Opinion: Sanders’ views are now mainstreamn
Your recent (Sept. 7, 2015) editorial on the cost of presidential candidate Bernie Sanders’ various proposals for universal health care and other social safety net programs raised only part of a critical question facing our society. At the bottom of the debate about the affordability of these proposals are Mr. Sanders’ concerns about economic inequality.
He unabashedly embraces a vision of “democratic socialism” as a pathway to restoring some balance. The “costs” of government programs that would move us in that direction amount to significant income redistribution. The fact that this cost shift would be out in the open makes it appear to be “revolutionary” as Mr. Sanders openly, and even proudly admits.
We are about to have a great debate in our society about the “S” word, socialism. It will not be a debate about ideology, and probably too rarely about morality, which is where Mr. Sanders is coming from. It will probably obscure the fact that the once “revolutionary” and radical policies of socialism, such as social security, unemployment insurance, state health care systems, maternal health and leave, and public education, not to mention equal rights for women and minorities, were all once highly controversial and deeply threatening policy aspirations sought by socialists. These are now mainstream and established policies in most of the industrialized world, although we in the U.S. are notorious slow adopters.
Americans, especially politically conservative Americans, claim to deplore big government programs and government interference in business, often citing the cost factor. This is the ideological position of the right. However, when big business and big finance manipulate “free markets” and bring them to the verge of global collapse, these same individuals seek the nationalization of debt and scramble for bailouts. Clearly ideology and views on the cost of Sanders’ proposals arise directly from one’s wallet and not from moral considerations, as Pope Francis and Bernie Sanders argue.

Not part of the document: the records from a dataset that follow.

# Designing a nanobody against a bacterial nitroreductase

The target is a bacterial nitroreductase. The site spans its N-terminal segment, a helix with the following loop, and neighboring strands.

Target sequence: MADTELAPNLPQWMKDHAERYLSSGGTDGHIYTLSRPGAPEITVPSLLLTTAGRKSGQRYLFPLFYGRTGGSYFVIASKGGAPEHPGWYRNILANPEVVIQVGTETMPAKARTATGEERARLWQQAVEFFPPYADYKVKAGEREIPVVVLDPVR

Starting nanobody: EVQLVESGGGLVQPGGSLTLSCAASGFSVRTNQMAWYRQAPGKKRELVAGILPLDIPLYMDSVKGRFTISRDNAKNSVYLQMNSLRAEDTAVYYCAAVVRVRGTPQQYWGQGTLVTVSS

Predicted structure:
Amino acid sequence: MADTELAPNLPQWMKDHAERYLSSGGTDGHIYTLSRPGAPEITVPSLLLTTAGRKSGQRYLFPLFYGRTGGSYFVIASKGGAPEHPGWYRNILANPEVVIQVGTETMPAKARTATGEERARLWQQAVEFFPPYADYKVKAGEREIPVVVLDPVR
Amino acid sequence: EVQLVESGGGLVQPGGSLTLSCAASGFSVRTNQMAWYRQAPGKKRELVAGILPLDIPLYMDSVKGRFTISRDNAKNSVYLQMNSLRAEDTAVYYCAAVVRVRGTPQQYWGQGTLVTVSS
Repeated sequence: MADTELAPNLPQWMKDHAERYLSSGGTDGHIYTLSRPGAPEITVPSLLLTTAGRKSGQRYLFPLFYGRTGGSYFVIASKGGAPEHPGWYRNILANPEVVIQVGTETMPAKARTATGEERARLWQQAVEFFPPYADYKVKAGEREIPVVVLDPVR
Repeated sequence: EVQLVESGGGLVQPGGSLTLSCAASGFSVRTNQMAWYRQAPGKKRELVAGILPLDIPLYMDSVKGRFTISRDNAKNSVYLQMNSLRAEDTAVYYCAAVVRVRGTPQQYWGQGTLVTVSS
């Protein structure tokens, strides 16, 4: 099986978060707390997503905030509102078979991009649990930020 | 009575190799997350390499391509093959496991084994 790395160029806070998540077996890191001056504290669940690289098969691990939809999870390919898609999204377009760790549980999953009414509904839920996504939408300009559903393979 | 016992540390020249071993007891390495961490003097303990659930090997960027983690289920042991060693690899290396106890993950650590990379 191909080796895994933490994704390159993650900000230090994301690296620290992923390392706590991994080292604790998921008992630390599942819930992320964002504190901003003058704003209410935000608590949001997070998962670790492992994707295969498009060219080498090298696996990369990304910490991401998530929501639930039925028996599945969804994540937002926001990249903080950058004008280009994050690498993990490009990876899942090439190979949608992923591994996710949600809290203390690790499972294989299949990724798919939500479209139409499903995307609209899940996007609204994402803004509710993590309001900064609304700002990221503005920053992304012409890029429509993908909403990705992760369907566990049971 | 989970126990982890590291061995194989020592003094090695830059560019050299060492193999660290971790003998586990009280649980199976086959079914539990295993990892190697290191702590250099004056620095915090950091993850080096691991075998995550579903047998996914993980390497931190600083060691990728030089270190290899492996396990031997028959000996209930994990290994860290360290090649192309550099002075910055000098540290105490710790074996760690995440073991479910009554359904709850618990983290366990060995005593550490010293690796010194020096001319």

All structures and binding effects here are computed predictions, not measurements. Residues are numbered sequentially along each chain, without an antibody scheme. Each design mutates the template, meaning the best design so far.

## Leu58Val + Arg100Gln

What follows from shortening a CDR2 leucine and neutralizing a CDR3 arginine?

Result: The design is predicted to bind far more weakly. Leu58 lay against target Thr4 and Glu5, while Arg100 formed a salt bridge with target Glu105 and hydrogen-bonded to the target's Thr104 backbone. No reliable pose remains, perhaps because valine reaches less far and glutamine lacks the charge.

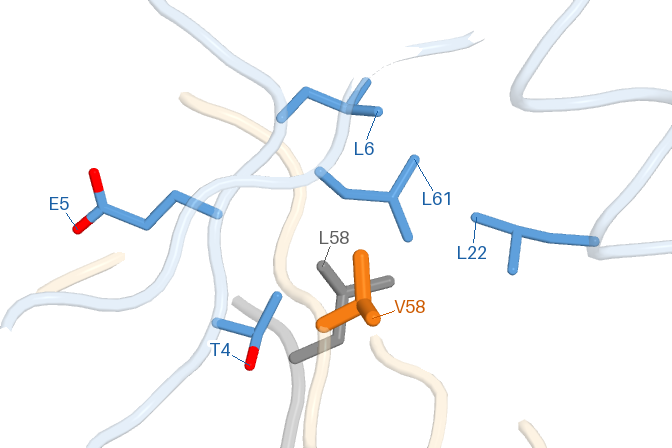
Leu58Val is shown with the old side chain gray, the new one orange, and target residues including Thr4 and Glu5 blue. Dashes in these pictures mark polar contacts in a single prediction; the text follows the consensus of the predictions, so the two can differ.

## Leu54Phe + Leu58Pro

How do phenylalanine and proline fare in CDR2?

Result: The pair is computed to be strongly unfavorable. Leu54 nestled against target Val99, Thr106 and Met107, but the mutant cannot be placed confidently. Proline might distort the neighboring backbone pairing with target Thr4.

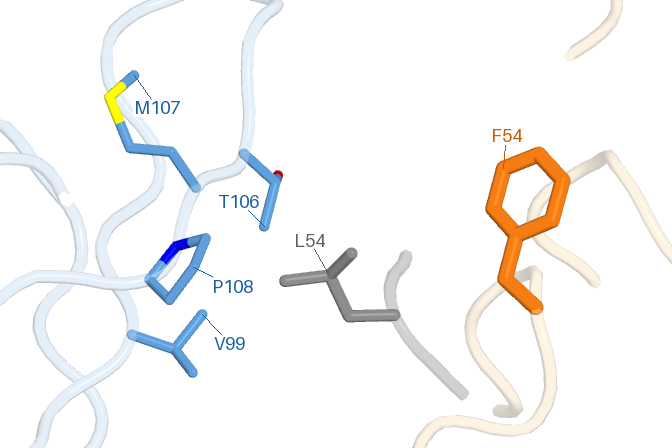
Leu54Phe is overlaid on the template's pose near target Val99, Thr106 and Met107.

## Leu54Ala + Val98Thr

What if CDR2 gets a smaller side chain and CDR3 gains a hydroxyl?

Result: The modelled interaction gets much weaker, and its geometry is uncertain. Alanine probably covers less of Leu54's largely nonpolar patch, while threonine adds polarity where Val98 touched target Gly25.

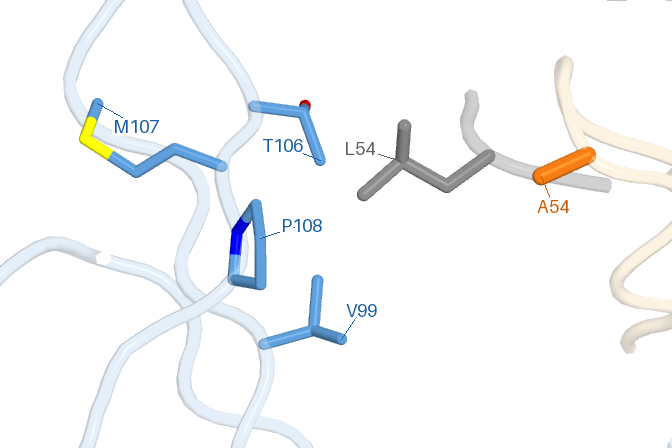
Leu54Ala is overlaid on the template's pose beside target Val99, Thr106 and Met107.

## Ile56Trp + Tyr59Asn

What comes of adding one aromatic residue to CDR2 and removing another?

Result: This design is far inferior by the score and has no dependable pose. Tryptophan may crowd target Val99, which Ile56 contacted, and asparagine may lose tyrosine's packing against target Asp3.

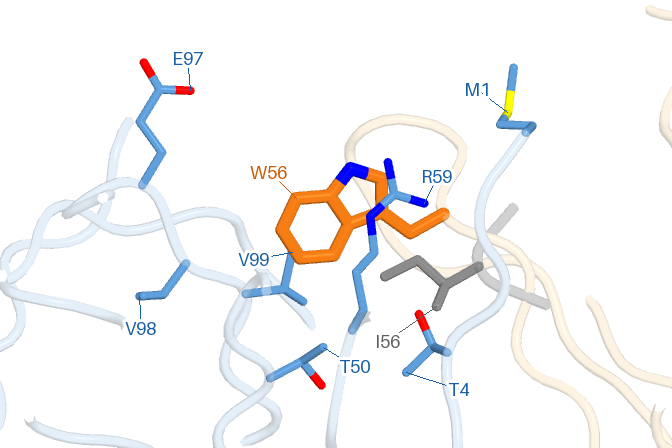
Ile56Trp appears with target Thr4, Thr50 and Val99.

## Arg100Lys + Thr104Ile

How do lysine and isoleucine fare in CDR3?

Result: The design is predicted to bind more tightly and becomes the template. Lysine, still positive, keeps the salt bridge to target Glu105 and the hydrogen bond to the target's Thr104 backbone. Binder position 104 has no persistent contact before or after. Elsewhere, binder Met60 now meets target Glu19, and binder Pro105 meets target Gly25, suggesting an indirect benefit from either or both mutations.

Sadly, there is too little discussion of the “costs” and murky income redistribution of the recent decade caused by a Federal Reserve policy that keeps interest rates at near zero for pensioners and middle-class savers. The same monetary policy has inflated stock prices for those affluent enough to have such holdings. (The giant insurance company Swiss Re has calculated the income loss due to low interest rates at one half trillion dollars and the increase in stock prices at $9 trillion, between 2009 and 2013.)
The Fed is not the sole cause of this growing economic inequality. The Justice Department does not, except in the most rare instances, jail executives manipulating commodities markets, CFOs giving fake economic reports, heads of banks manipulating international borrowing rates, or insider traders. Super wealthy CEOs leave their positions with golden parachutes after running their companies into the ground, reducing the labor force, and gutting pension systems.
It is troubling that the costs of these capitalist and free market “programs” for our society are not put side by side with Mr. Sanders’ “costly” proposals.